An Egyptian court sentenced former president Hosni Mubarak and his two sons to three years in jail without parole yesterday in the retrial of a corruption case, although the trio is unlikely to go to jail again.

Mubarak, who ruled Egypt with an iron fist for 30 years, and his sons Gamal and Alaa already spent at least three years each in prison for other cases, so will probably not have to serve out the sentence.

The retrial was of a case in which Mubarak was sentenced to three years in prison in May last year on charges of diverting public funds and using the money to upgrade family properties. His two sons were given four-year jail terms in the same case.

But Egypt’s high court later overturned the convictions and ordered a retrial.

“The ruling of the court is three years in prison without parole for Mohamed Hosni Mubarak and Gamal Mohamed Hosni Mubarak and Alaa Mohamed Hosni Mubarak,” Judge Hassan Hassanein announced yesterday.

Mubarak’s treatment by the courts since being toppled from the presidency during the 2011 Arab Spring uprisings has been perceived by his opponents as too lenient and raised doubts about Egypt’s transition towards democracy.

The former air force commander was toppled from the presidency during the Arab Spring uprisings that swept the region in 2011

Charges against him of conspiring to kill protesters during the uprising, centred around Cairo’s Tahrir Square, were dropped, and some of his associates were released from jail.

Egypt is slowly recovering from the upheaval that followed Mubarak’s downfall.

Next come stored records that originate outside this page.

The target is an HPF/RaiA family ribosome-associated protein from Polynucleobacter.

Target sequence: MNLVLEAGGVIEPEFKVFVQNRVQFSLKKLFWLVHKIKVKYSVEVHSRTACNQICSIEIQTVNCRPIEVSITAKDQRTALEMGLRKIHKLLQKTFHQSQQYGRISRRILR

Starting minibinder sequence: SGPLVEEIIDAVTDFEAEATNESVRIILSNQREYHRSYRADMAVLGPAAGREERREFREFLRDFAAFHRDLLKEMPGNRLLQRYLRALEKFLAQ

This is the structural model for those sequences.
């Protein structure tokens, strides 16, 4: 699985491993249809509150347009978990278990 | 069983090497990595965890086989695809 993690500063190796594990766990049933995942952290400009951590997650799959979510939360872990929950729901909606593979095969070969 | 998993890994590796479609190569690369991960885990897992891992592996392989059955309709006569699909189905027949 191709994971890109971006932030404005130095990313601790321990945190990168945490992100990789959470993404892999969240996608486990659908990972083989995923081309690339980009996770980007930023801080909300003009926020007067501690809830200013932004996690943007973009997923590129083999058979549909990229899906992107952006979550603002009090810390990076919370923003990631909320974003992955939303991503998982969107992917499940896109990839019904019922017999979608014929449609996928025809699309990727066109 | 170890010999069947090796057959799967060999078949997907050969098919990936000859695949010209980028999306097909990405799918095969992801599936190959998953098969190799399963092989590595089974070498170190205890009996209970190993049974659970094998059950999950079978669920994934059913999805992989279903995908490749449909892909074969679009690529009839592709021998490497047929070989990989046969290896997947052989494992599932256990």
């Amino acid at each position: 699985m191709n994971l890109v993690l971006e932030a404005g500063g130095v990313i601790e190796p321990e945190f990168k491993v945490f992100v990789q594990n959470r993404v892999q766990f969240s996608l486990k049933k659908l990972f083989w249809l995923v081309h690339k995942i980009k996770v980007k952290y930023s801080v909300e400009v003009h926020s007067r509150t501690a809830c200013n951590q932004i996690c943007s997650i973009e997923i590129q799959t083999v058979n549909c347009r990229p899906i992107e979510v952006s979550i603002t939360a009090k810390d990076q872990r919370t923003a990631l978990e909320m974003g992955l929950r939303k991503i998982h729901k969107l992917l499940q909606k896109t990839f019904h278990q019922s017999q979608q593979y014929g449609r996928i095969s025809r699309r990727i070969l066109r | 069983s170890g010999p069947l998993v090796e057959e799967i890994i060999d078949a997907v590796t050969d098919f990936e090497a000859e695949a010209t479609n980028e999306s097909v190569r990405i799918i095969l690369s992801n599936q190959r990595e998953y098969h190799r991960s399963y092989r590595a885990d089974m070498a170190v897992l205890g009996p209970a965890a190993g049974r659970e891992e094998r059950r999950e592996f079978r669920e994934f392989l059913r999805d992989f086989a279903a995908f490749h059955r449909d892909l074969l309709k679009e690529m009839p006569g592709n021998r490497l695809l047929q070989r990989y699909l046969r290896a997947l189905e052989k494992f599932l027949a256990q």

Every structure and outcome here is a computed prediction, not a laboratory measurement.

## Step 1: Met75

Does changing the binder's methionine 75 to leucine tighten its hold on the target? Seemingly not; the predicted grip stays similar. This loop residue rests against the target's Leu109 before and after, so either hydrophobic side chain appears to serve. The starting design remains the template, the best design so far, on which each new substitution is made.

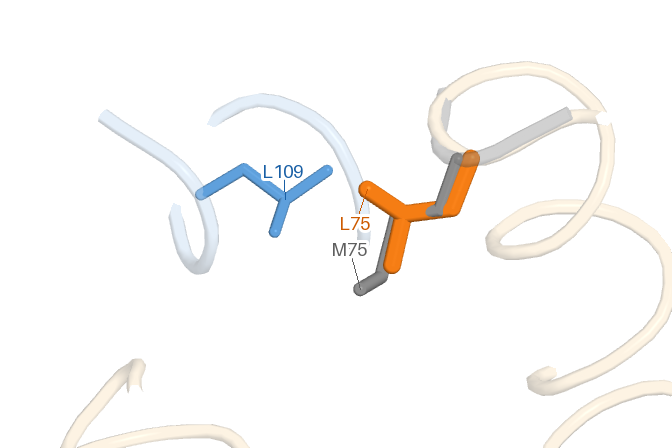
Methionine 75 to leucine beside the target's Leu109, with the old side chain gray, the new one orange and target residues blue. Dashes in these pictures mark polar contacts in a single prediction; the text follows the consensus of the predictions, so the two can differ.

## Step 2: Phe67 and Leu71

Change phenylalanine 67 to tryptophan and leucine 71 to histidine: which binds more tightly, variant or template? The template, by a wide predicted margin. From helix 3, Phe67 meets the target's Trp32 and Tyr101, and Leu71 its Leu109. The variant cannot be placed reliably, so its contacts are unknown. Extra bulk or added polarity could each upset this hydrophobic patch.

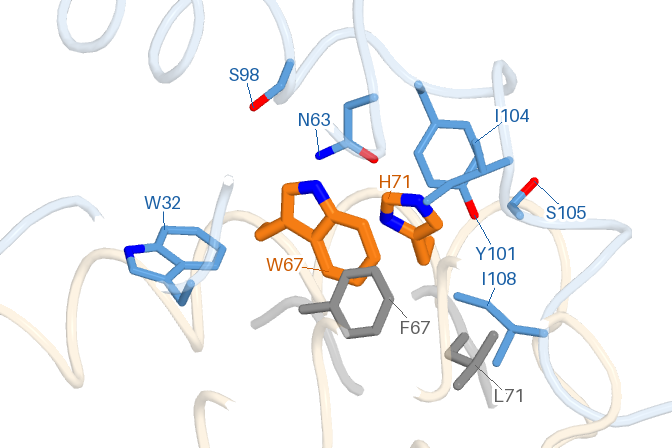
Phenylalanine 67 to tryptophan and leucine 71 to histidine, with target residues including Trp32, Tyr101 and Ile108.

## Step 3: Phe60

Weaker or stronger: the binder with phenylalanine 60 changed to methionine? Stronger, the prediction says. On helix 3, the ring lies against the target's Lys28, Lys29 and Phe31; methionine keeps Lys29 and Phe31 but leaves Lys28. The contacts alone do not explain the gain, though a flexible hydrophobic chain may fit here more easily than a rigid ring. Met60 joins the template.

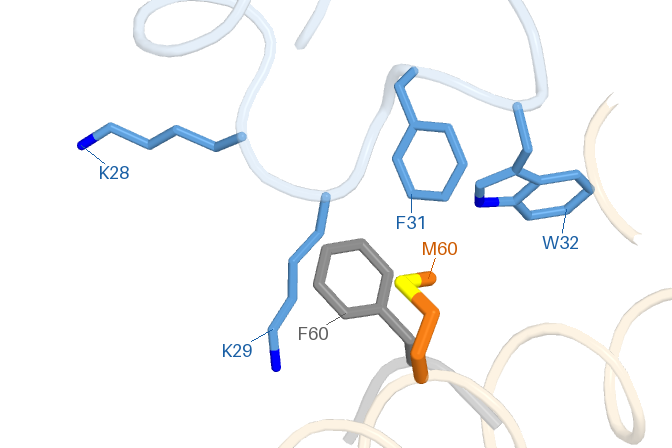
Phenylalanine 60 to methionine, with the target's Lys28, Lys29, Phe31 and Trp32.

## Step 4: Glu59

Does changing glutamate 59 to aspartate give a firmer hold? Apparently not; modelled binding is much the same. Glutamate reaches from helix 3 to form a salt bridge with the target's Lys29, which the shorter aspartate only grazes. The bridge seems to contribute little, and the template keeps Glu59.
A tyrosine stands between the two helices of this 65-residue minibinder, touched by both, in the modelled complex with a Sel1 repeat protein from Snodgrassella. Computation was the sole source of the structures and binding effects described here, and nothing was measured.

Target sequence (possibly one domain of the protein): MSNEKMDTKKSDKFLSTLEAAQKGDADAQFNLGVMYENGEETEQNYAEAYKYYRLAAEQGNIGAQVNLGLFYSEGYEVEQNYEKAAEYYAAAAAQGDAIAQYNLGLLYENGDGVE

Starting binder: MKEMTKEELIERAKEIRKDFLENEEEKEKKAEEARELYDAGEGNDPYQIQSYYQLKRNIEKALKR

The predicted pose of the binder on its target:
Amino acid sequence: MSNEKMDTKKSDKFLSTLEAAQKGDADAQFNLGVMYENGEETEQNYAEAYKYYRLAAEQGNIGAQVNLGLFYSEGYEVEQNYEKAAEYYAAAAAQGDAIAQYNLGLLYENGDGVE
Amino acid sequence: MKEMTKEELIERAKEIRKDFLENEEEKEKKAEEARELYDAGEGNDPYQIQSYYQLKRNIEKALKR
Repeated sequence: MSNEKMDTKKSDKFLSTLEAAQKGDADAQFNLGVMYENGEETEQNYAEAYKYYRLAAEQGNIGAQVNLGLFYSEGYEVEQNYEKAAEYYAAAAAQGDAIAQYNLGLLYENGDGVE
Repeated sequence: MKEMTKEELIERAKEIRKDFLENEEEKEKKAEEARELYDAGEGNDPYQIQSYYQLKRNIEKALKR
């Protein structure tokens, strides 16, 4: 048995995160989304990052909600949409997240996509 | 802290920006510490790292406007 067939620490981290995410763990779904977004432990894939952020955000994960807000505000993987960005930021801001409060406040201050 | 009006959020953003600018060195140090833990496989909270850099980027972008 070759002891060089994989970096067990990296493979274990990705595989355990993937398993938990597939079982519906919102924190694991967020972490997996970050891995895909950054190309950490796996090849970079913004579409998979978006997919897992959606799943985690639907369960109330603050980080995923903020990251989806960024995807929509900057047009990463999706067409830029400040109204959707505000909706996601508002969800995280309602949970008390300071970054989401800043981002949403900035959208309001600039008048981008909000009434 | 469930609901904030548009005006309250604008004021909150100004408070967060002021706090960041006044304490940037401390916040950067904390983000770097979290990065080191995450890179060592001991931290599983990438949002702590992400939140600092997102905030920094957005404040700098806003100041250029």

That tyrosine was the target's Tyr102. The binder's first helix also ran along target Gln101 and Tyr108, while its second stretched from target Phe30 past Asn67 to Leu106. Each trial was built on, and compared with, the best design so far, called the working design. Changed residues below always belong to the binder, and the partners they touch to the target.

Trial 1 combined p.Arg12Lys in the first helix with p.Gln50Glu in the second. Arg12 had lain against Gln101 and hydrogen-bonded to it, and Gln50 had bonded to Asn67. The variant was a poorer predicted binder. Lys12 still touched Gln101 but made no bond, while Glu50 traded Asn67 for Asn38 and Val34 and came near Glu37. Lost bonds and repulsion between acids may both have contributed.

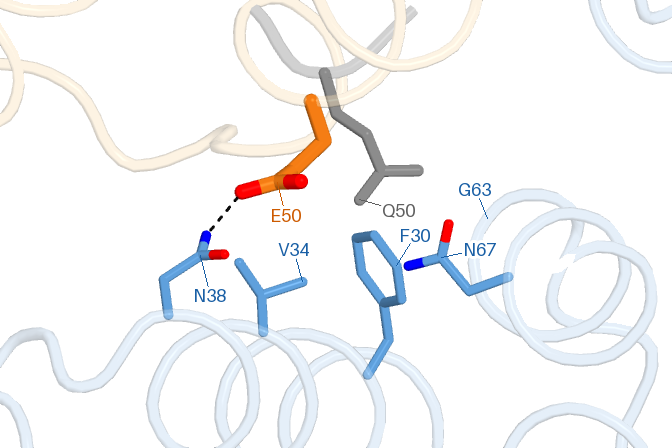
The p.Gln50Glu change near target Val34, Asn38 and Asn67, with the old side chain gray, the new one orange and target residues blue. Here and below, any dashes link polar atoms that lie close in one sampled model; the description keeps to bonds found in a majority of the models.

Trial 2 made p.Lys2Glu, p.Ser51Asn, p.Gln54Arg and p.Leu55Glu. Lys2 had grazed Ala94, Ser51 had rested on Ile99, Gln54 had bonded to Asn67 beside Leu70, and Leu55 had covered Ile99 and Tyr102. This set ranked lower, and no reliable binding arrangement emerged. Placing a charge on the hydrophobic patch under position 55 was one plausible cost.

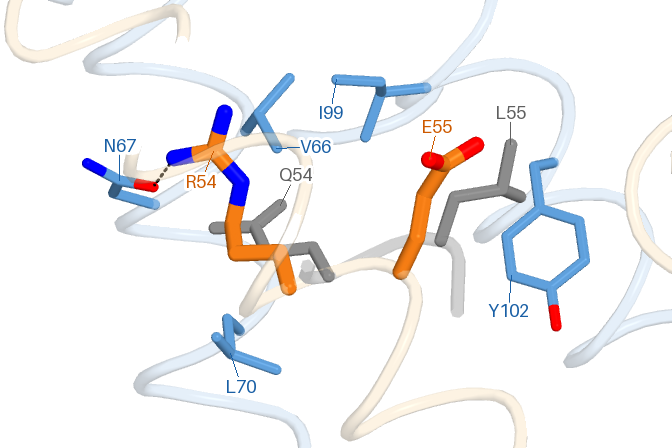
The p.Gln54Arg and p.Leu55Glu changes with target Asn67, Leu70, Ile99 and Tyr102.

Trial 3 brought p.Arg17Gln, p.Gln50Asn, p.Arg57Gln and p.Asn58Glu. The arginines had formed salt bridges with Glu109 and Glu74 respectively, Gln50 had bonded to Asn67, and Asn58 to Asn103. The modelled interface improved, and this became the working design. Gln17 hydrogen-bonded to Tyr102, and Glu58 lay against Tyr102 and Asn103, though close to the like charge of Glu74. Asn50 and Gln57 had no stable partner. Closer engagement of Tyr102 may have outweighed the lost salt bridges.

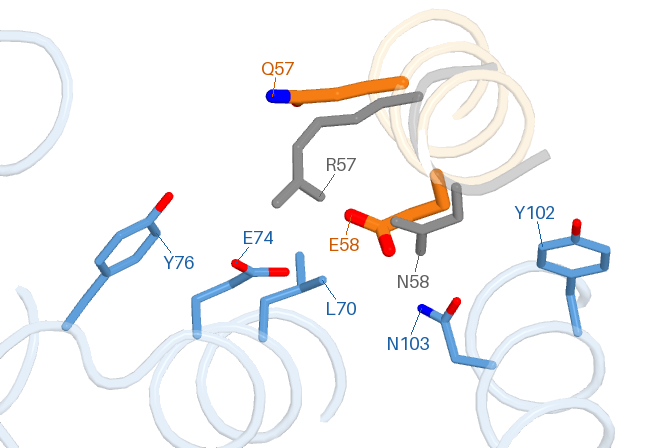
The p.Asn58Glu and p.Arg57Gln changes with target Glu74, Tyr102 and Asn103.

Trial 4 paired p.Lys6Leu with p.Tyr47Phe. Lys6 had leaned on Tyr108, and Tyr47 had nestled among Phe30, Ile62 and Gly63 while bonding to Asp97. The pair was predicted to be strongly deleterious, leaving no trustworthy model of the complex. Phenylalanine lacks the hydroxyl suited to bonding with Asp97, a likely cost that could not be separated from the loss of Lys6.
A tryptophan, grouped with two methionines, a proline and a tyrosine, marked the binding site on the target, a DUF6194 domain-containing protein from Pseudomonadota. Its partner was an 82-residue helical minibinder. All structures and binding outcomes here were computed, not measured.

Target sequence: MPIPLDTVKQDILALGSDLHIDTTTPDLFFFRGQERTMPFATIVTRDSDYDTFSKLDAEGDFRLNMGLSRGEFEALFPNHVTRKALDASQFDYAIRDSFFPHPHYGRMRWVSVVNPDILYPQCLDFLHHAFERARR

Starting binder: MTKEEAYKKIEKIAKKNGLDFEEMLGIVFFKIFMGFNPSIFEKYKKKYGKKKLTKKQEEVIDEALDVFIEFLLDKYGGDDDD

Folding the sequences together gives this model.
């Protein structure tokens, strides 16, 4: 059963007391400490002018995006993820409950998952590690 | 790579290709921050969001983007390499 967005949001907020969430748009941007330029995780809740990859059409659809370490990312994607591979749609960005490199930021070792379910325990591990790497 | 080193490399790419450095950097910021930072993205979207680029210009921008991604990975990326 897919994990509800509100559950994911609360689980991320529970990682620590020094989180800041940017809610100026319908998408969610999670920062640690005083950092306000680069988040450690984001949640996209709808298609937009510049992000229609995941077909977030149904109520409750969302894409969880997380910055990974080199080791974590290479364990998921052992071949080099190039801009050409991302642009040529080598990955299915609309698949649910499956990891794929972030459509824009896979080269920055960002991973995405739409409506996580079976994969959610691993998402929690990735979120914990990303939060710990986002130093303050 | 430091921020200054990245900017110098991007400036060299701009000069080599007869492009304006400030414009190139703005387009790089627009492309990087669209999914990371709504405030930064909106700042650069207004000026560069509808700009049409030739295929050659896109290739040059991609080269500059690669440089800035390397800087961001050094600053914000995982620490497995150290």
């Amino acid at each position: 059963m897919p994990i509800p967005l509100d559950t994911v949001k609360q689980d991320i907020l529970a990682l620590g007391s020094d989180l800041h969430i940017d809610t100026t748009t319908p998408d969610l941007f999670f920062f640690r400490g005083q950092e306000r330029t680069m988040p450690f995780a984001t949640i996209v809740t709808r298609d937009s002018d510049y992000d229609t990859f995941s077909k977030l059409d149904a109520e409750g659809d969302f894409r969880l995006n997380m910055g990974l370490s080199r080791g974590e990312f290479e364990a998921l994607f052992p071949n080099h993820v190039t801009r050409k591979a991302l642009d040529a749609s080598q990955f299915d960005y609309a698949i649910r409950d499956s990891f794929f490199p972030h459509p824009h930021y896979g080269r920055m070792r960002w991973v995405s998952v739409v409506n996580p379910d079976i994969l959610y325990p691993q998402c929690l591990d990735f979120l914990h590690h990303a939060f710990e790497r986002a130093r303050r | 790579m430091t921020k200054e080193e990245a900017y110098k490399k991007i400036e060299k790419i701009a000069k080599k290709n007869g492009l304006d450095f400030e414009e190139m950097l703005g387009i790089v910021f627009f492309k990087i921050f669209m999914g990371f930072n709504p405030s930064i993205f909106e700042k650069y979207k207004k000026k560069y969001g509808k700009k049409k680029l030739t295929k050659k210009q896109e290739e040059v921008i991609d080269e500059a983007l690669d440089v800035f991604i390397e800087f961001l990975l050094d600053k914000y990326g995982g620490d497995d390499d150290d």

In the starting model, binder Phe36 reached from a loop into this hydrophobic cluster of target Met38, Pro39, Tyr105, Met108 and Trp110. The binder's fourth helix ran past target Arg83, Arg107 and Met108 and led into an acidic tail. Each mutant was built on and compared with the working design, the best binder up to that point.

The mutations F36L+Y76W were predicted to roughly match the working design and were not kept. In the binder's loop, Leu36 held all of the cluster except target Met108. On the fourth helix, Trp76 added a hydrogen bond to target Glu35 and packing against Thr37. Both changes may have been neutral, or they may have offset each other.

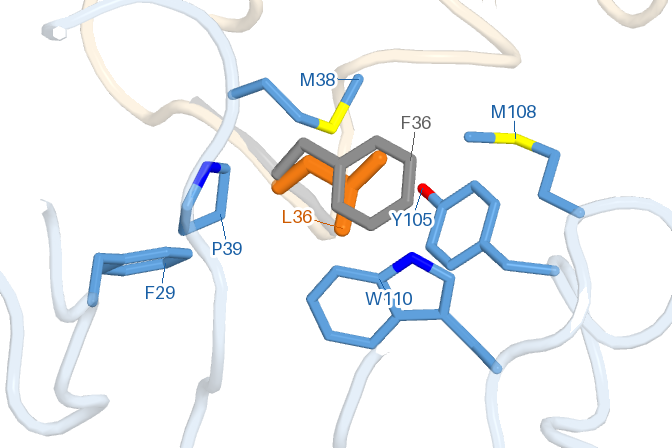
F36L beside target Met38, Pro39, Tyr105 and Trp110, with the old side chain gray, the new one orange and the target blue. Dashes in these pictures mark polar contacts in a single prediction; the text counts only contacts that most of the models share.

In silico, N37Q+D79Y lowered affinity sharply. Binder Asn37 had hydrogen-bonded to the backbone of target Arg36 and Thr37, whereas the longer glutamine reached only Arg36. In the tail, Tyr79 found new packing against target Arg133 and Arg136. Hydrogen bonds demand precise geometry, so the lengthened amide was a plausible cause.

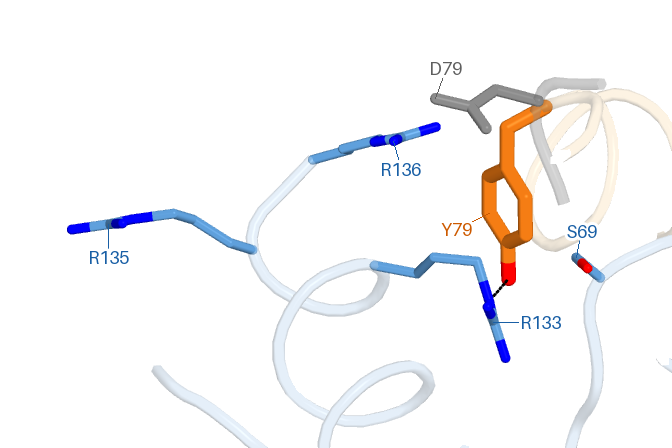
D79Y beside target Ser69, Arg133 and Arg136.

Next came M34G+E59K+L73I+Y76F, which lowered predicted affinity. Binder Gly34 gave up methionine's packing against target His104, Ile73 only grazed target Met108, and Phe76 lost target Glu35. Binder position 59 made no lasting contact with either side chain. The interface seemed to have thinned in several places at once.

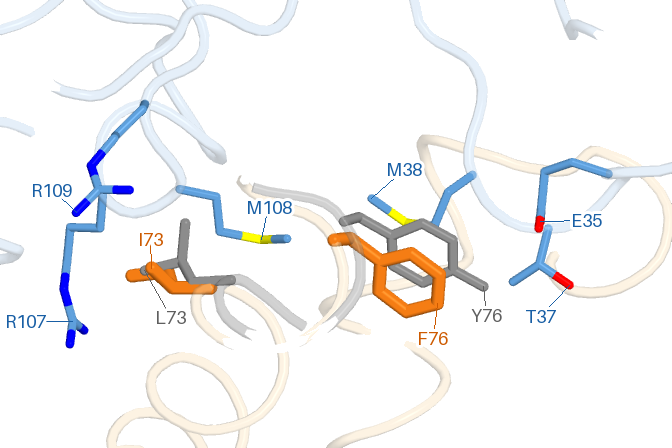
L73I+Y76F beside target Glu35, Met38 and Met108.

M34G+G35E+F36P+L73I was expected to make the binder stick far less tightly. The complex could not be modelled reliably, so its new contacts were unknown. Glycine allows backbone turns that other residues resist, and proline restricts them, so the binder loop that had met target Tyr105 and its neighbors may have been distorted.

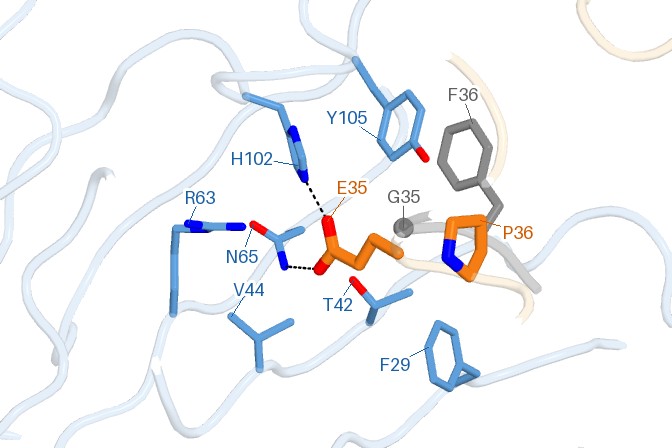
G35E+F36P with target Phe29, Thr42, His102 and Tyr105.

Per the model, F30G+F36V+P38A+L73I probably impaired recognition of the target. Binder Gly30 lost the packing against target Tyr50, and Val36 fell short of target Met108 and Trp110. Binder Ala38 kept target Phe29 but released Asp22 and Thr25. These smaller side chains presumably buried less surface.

Elected President Abdel Fattah al-Sisi, the latest man from the military to rule the Arab world’s most populous country, removed the Muslim Brotherhood’s Mohamed Morsi from power in 2013 after mass protests against his troubled one-year rule.

Security forces then cracked down on the Brotherhood and its supporters and later began jailing liberal activists opposed to what human rights groups call a return to repression.

The US-backed Egyptian government says it is committed to democracy.

Many Egyptians turned a blind eye to the toughest security crackdown in the country’s history for the sake of stability after street protests and attacks by militant groups gutted the tourism industry, a pillar of the economy.

Militants based in the Sinai, who have pledged allegiance to Islamic State, have killed hundreds of police and soldiers since the army toppled Morsi.

Yesterday, one policeman and three Muslim Brotherhood supporters were killed in clashes in the city of Damietta, the Interior Ministry said.